Promoted to assistant director of Langley in 1952, he became troubled by the advent of the Atomic Age of warfare and turned his focus in a new direction. "When you think about putting a man up there, that’s a different thing. That’s a lot more exciting. There are a lot of things you can do with men up in orbit." Gilruth, NASA Interview 1986
On August 1, 1958, Gilruth went before Congress and presented a manned space program and he became the leader of the Space Task Group. NASA was formed and absorbed the 8,000 employees of NACA. Project Mercury commenced and Gilruth set about selecting the first astronauts and the best engineers. Capsules were designed and rockets tested. On April 12, 1961, Soviet Yuri Gagarin beat the United States into space. This event stirred the world and frightened the United States.

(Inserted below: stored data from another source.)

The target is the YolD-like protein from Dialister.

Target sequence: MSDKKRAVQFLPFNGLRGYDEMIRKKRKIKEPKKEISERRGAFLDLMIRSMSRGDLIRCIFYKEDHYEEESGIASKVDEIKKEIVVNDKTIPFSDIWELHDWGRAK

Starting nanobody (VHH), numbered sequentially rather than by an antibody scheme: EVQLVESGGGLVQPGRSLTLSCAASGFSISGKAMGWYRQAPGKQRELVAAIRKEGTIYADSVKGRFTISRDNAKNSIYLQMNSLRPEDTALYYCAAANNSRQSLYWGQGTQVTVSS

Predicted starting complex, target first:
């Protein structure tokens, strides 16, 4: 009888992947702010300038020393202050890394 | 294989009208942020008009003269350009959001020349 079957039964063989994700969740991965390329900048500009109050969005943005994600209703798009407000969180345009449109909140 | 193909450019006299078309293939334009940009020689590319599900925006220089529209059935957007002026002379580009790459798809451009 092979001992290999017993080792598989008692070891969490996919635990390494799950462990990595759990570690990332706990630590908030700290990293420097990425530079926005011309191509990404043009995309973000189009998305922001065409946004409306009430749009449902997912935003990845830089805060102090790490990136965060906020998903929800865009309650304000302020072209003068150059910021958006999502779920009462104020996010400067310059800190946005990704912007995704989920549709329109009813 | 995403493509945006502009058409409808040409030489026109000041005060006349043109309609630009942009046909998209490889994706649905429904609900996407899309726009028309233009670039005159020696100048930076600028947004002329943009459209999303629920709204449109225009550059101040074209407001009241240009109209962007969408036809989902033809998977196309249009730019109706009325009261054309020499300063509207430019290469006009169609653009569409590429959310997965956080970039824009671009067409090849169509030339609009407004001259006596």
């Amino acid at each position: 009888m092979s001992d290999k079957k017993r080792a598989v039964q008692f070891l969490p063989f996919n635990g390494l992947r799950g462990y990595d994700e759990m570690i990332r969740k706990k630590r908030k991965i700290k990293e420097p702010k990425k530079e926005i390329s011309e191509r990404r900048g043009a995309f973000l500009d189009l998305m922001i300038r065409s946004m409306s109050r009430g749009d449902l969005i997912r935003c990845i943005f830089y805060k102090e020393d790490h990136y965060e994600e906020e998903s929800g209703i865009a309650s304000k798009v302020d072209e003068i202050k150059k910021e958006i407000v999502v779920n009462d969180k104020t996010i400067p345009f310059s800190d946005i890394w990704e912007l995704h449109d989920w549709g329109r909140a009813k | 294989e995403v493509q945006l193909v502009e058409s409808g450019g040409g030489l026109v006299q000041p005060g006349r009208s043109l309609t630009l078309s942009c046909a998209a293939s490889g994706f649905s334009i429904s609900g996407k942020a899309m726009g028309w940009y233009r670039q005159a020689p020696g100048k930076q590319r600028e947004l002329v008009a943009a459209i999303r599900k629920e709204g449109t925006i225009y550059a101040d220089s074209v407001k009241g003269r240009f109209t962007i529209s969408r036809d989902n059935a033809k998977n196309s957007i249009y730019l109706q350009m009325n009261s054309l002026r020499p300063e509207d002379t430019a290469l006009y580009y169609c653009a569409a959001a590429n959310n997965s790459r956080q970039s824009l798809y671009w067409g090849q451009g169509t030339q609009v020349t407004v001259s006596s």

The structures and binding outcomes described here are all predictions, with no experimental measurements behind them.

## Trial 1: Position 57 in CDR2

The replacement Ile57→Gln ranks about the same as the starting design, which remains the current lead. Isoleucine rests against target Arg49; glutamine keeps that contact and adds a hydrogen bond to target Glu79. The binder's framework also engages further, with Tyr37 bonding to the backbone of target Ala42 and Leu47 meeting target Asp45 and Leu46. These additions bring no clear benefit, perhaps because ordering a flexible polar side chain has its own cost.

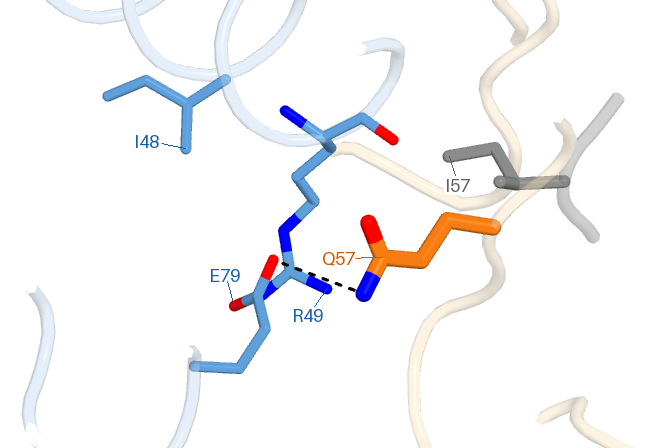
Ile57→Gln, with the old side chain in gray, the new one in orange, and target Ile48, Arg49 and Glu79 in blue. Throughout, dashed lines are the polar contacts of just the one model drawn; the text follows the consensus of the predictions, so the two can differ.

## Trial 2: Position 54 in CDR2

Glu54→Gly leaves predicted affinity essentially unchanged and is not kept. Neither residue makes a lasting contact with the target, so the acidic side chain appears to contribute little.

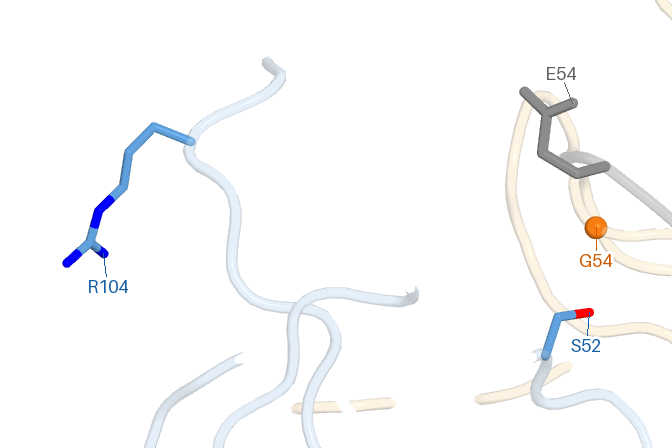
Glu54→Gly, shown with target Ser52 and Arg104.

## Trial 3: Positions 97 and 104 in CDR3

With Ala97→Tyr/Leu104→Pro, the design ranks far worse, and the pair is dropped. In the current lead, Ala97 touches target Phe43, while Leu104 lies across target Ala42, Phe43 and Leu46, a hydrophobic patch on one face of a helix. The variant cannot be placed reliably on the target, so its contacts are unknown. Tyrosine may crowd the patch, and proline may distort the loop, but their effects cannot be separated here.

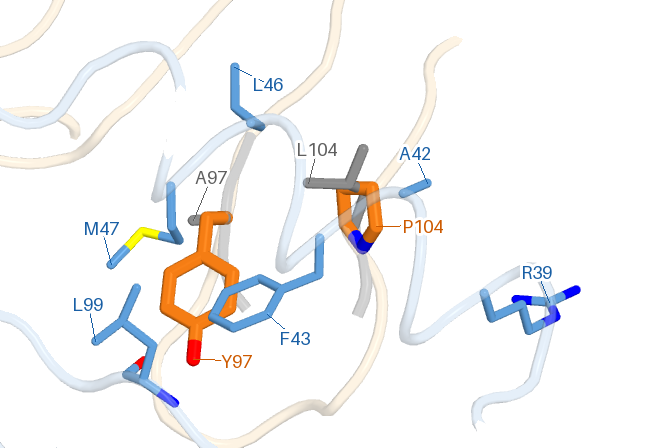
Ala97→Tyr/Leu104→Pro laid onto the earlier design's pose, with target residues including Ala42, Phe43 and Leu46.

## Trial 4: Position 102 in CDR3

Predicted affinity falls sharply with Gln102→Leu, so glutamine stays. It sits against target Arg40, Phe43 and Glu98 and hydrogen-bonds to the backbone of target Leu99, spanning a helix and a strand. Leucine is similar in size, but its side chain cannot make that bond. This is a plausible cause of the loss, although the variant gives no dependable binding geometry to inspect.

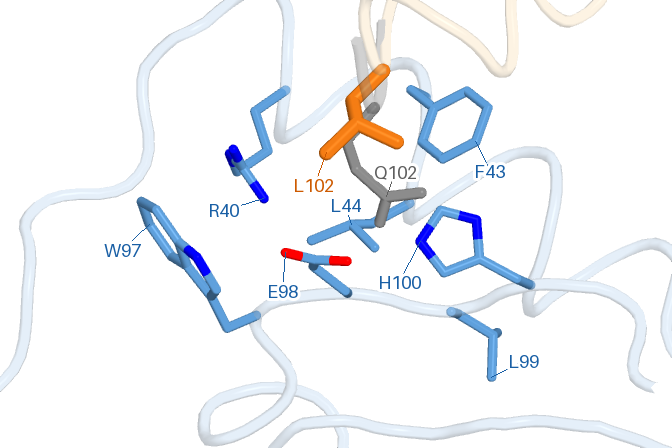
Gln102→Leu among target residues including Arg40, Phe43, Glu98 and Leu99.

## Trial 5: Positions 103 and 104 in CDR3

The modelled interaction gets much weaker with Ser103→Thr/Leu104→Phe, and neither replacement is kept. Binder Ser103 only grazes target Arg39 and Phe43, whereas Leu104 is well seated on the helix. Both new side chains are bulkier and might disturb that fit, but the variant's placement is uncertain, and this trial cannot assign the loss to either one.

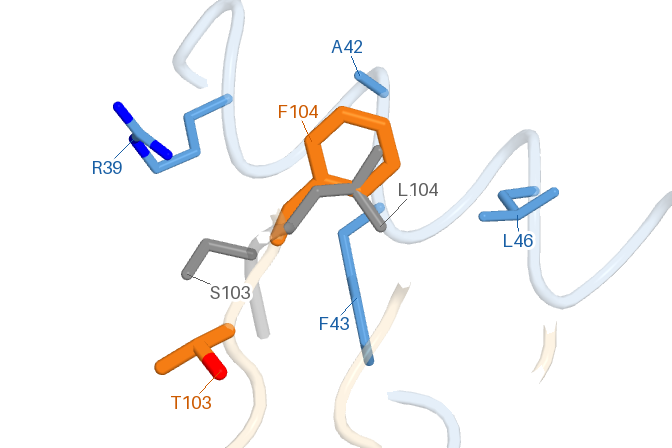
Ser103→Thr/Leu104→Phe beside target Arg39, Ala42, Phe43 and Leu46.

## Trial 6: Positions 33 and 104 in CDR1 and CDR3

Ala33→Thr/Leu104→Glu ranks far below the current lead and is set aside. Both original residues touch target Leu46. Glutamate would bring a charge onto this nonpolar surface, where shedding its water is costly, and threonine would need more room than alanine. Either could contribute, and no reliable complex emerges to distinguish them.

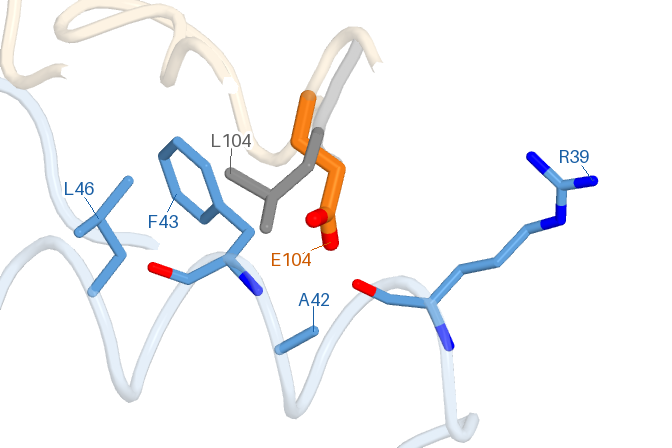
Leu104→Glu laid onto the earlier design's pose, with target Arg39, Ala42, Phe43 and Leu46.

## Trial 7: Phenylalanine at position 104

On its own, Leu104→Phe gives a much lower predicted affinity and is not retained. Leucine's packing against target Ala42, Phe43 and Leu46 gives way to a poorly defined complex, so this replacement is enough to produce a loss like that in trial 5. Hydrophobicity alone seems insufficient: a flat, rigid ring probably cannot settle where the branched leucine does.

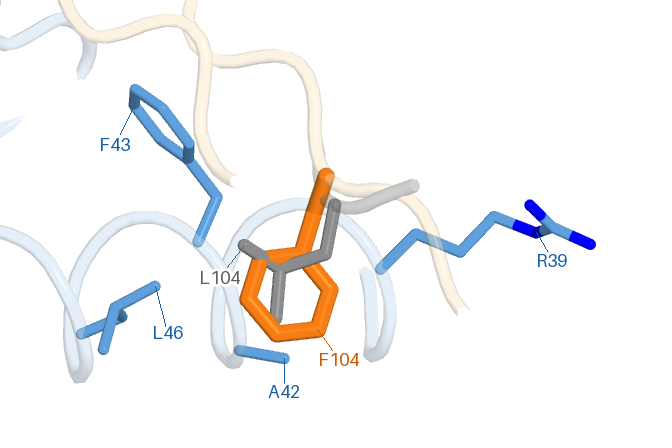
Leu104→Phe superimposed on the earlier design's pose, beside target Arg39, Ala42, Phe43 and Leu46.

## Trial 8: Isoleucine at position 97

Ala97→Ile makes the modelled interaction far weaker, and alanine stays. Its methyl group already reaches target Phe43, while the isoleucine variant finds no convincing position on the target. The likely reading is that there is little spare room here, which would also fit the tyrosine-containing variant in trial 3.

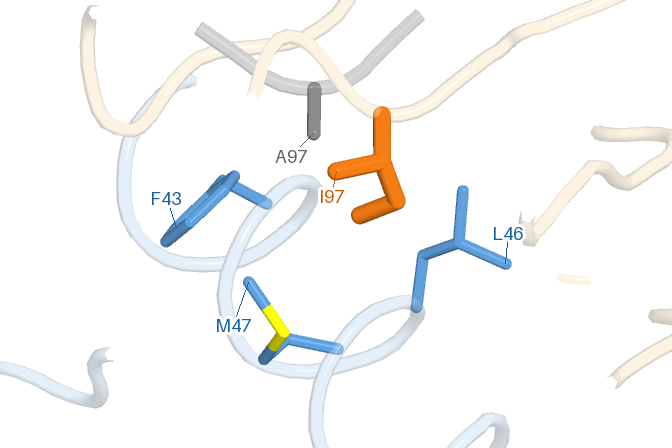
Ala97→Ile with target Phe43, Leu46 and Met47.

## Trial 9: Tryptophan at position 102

May 25, 1961, just 43 days after the Soviet flight, President Kennedy stood before the nation and set forth a challenge. "This nation should commit itself to achieving the goal, before this decade is out, of landing a man on the moon and returning him safely to the earth... But in a very real sense, it will not be one man going to the moon - it will be an entire nation. For all of us must work to put him there."

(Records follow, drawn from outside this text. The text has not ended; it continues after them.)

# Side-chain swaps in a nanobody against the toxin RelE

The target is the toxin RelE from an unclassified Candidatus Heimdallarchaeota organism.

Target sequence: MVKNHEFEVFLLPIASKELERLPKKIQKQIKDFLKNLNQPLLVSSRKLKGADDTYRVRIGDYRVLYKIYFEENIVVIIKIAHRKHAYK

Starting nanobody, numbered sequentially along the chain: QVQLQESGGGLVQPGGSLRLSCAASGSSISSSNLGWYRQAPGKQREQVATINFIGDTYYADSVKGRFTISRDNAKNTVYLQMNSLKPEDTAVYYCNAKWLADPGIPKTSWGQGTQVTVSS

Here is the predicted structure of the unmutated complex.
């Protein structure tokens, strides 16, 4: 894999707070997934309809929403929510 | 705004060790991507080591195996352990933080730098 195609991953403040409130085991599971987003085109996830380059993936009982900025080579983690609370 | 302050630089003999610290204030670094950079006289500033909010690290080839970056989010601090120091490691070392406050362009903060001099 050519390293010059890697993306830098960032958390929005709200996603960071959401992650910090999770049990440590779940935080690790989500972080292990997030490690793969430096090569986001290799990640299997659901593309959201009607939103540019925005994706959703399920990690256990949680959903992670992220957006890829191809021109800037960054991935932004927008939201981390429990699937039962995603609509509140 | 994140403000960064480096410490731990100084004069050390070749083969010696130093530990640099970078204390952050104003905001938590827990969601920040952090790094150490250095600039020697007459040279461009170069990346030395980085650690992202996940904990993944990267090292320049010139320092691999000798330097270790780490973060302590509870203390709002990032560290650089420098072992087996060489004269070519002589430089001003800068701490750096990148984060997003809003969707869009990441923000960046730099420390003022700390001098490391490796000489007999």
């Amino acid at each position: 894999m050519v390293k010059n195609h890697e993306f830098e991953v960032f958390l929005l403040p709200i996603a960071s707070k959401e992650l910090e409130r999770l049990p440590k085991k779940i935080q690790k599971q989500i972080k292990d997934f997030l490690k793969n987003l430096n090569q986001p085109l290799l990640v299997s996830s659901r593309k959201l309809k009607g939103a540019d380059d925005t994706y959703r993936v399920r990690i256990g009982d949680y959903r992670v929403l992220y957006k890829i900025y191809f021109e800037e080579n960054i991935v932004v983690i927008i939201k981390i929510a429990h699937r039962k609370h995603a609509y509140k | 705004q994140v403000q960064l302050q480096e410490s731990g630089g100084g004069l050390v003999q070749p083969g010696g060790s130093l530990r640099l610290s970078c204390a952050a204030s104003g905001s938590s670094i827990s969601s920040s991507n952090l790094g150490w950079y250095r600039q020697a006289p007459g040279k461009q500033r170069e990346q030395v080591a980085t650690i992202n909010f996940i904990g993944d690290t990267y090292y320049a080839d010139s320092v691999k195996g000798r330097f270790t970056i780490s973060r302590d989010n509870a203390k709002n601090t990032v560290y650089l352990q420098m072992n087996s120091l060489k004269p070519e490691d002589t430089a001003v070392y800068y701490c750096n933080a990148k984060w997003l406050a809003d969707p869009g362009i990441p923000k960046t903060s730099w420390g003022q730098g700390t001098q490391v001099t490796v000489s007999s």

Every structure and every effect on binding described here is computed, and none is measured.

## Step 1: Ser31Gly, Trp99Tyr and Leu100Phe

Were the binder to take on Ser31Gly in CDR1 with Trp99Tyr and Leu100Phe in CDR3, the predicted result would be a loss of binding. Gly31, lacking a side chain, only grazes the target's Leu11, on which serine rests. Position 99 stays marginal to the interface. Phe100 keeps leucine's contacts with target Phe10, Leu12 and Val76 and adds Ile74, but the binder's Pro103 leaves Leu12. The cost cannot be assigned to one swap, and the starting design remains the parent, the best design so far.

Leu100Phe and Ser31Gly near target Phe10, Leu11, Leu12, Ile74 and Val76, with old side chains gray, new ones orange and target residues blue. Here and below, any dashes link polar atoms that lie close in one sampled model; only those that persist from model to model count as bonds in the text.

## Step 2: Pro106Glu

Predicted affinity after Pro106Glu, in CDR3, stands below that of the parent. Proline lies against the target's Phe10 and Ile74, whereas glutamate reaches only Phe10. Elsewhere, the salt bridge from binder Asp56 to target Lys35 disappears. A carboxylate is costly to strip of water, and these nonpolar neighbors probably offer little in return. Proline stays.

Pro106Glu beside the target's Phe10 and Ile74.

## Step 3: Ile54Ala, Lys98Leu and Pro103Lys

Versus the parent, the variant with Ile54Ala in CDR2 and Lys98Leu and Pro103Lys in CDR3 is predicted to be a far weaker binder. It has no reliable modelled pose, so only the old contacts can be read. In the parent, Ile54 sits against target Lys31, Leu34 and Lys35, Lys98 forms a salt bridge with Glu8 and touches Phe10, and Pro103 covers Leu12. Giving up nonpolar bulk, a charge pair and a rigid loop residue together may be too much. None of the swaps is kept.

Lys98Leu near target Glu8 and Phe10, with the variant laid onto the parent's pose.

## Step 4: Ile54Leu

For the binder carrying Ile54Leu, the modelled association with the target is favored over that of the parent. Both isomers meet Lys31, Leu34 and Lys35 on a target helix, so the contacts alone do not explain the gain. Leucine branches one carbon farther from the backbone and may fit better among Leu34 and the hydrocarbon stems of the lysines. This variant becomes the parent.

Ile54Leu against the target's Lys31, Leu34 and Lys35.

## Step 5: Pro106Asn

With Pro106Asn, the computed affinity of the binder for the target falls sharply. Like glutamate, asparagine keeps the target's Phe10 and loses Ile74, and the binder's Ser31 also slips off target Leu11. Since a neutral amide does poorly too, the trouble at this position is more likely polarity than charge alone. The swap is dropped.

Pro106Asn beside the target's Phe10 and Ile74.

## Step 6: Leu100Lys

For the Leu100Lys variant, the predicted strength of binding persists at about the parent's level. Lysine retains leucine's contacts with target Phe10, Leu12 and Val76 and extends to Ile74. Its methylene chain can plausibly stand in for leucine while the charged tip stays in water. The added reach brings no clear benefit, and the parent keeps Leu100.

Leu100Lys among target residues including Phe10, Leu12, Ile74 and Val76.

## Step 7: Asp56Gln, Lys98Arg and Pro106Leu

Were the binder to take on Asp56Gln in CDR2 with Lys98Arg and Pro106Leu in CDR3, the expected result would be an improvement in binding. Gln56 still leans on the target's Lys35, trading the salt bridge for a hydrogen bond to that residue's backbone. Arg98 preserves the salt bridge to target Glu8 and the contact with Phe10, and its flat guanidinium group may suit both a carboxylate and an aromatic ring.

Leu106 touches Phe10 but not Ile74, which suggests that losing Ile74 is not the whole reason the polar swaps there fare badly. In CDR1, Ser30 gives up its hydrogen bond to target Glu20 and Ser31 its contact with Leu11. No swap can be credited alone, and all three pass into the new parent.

The Apollo program was born, the most audacious engineering challenge in history. Robert Gilruth was to lead it from the new Manned Spacecraft Center to be located south of Houston, Texas. In an amazingly brief time, the Manned Spacecraft Center was built, the Gemini flights were flown, and the Apollo spacecraft was built, all as Gilruth coordinated.

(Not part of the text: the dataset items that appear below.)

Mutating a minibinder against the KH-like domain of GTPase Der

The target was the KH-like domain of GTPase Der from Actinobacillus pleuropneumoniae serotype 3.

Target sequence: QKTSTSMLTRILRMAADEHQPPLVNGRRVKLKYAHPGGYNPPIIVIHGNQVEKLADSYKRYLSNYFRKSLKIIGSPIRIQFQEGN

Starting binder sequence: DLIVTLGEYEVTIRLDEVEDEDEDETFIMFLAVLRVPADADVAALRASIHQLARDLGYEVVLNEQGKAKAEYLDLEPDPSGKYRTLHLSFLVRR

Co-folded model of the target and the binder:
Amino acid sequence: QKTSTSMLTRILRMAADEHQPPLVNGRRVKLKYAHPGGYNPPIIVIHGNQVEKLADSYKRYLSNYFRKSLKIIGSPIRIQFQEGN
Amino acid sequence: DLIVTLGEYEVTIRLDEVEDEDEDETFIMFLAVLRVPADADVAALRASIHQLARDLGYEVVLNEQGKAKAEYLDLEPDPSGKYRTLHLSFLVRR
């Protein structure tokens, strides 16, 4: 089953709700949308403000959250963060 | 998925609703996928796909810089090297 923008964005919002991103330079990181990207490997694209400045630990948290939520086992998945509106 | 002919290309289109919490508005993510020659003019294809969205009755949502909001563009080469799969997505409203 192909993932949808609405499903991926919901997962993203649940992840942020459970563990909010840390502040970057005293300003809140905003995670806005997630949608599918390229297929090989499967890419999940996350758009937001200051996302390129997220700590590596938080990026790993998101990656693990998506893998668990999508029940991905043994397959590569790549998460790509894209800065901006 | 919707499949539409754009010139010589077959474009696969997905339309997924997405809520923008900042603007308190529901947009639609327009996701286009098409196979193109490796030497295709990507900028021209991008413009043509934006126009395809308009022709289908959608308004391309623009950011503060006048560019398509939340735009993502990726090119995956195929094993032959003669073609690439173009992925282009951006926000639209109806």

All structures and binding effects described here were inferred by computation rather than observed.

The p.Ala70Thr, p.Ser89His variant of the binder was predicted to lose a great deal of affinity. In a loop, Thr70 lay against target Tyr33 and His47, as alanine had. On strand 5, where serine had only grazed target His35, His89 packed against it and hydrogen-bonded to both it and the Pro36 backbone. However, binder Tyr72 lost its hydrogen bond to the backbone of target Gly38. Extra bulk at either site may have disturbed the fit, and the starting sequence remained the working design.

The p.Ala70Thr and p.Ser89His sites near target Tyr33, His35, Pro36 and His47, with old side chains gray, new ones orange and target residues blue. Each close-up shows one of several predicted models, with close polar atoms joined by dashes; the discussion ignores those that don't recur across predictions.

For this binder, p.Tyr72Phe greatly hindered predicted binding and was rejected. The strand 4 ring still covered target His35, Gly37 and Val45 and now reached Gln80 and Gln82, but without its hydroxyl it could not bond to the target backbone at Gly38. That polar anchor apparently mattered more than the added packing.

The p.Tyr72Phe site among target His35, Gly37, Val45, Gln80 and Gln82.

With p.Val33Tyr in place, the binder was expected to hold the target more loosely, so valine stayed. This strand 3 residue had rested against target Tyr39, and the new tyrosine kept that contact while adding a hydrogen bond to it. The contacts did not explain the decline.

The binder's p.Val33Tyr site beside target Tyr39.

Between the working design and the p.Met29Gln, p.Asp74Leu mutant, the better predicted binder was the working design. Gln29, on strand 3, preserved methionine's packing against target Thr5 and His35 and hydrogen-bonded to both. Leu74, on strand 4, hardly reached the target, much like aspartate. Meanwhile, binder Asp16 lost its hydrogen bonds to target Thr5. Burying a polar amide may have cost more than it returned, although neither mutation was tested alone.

The Apollo program was born, the most audacious engineering challenge in history.
Robert Gilruth was to lead it.
On July 20, 1969, Neil Armstrong set foot on the moon, placing the American flag and telling millions around the world, "one small step for man - one giant leap for mankind."
The steps from childhood to the leader of a nation’s effort, from the hillside of Duluth to one small step for man on the moon, Robert Gilruth achieved his youthful dreams of building an airplane. With this airplane, he changed the world’s vision of the earth and the possibilities of mankind.